Возле Галиного дома я резко затормозил. Мы остановились у самых ворот. Было совсем тихо, только мотор чуть слышно отстукивал такты. Я стоял и ждал, когда Галя сойдет с мотоцикла, но она не торопилась. Похоже было, что ей хочется уехать куда-нибудь подальше. Она сидела себе и помалкивала. Так прошел может час, а может быть, полминуты, но, в конце концов, я не выдержал. Мне стало совсем плохо.
— Приехали, — сказал я.
— Что? Ах, да, — Галя сошла с мотоцикла и потихоньку двинулась к дому. Она шла вся опущенная, вся какая-то тихая и растерянная. Видно, тот проклятый брюнет заставил ее призадуматься.
Она ушла, а я развернулся и подъехал к ребятам. Нельзя сказать, что мне было весело, но я держался, как мог.
— Ну-у, удивил, удивил, — развел руками Витька. — От тебя-то уж никто не ожидал такой прыти. Ну-ка, выкладывай, как ты ее заманил на заднее сидение?
— Не твое дело, — сказал я.
— Каков? — удивился Витька. — Не успел стать собственником, а к нему уж и не подступись.
— Отстань, — буркнул я.
— Нет, каков, а? — протянул Витька. — Ты товарищам не груби, а то шину проколем.
Все засмеялись, а меня это начало злить. Я вовсе не собирался развлекаться. Мне и без того было тошно.
— Поговорим потом, — сказал я и завел мотор. — Сейчас я не в настроении. Вы уж извините.
— Значит, ты все-таки прокатил ее, — негромко проговорил Яков Михайлович.

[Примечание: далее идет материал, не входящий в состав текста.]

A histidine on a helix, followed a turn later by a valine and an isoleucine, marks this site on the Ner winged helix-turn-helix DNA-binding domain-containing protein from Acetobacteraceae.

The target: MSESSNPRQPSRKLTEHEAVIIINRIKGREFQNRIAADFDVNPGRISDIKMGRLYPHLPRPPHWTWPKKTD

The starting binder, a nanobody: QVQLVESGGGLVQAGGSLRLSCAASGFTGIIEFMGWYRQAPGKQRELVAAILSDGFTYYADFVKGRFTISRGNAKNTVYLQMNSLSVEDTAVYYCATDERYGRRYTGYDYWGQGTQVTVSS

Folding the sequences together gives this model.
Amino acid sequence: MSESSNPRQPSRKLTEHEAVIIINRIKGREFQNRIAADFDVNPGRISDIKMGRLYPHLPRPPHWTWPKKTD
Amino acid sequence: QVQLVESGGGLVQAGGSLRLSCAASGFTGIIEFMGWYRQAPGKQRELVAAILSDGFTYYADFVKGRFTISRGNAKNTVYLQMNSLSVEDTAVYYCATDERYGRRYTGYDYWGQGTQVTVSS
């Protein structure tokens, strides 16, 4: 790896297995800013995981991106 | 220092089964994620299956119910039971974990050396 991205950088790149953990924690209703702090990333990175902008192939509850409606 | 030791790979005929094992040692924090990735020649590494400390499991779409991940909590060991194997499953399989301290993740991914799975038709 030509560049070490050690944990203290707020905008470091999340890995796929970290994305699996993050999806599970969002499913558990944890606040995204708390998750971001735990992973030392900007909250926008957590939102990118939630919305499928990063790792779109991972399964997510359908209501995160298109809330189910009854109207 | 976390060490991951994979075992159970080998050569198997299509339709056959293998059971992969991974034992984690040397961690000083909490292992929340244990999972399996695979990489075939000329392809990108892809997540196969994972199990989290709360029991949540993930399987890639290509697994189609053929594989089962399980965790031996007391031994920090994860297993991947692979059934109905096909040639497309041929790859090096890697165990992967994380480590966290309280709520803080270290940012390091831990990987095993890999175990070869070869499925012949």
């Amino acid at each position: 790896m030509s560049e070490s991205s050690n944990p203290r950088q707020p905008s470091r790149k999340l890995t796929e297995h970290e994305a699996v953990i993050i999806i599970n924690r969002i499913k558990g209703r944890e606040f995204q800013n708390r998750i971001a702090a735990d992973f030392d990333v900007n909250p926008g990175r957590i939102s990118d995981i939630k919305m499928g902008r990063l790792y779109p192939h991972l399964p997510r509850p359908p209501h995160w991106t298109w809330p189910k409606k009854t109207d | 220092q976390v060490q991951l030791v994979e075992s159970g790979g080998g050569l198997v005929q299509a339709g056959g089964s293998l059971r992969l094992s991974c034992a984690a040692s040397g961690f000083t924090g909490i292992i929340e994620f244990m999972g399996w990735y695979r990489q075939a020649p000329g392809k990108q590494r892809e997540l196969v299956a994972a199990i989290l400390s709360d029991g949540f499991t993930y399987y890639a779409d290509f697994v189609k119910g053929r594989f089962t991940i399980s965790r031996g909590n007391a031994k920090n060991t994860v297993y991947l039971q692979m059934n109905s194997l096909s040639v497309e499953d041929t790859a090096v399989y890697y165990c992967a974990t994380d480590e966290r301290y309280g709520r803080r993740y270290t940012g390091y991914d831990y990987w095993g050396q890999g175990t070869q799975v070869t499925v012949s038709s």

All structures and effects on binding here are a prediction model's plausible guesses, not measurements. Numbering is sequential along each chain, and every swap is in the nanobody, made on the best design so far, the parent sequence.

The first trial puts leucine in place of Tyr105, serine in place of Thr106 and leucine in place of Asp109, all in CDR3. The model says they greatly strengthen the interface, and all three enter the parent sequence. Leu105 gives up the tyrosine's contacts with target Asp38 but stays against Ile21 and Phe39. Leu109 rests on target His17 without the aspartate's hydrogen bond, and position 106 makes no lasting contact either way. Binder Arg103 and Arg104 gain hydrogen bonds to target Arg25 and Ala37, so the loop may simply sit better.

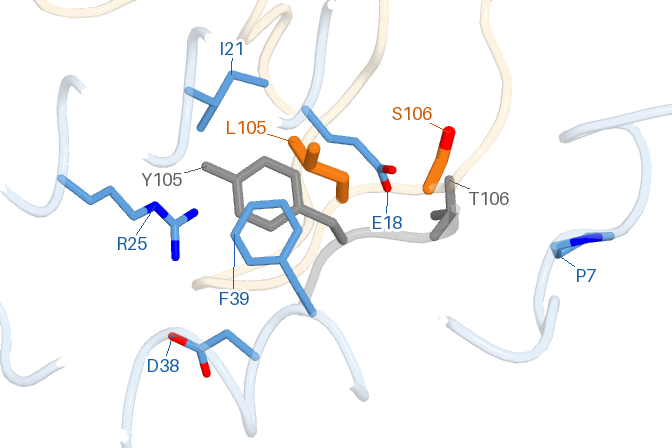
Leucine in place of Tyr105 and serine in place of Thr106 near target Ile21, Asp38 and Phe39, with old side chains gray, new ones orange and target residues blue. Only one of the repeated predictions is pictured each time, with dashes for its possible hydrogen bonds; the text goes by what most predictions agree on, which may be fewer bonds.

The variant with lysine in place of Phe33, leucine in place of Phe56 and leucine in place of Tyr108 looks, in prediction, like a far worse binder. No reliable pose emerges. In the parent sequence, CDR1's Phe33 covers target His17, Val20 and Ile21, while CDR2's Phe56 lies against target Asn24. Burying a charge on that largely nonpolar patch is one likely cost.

Я взглянул на него и удивился. Из него так и перло какое-то тихое бешенство. Он весь светился им. Казалось, еще чуть и его уши вспыхнут. А за ними и весь он. Как факел.
— Успокойся, — сказал я, — мы встретились случайно, и я подвез ее. Только и всего.
Услышав это, он стал медленно гаснуть. Сначала побледнели его уши, потом щеки, потом шея. А потом он отошел весь.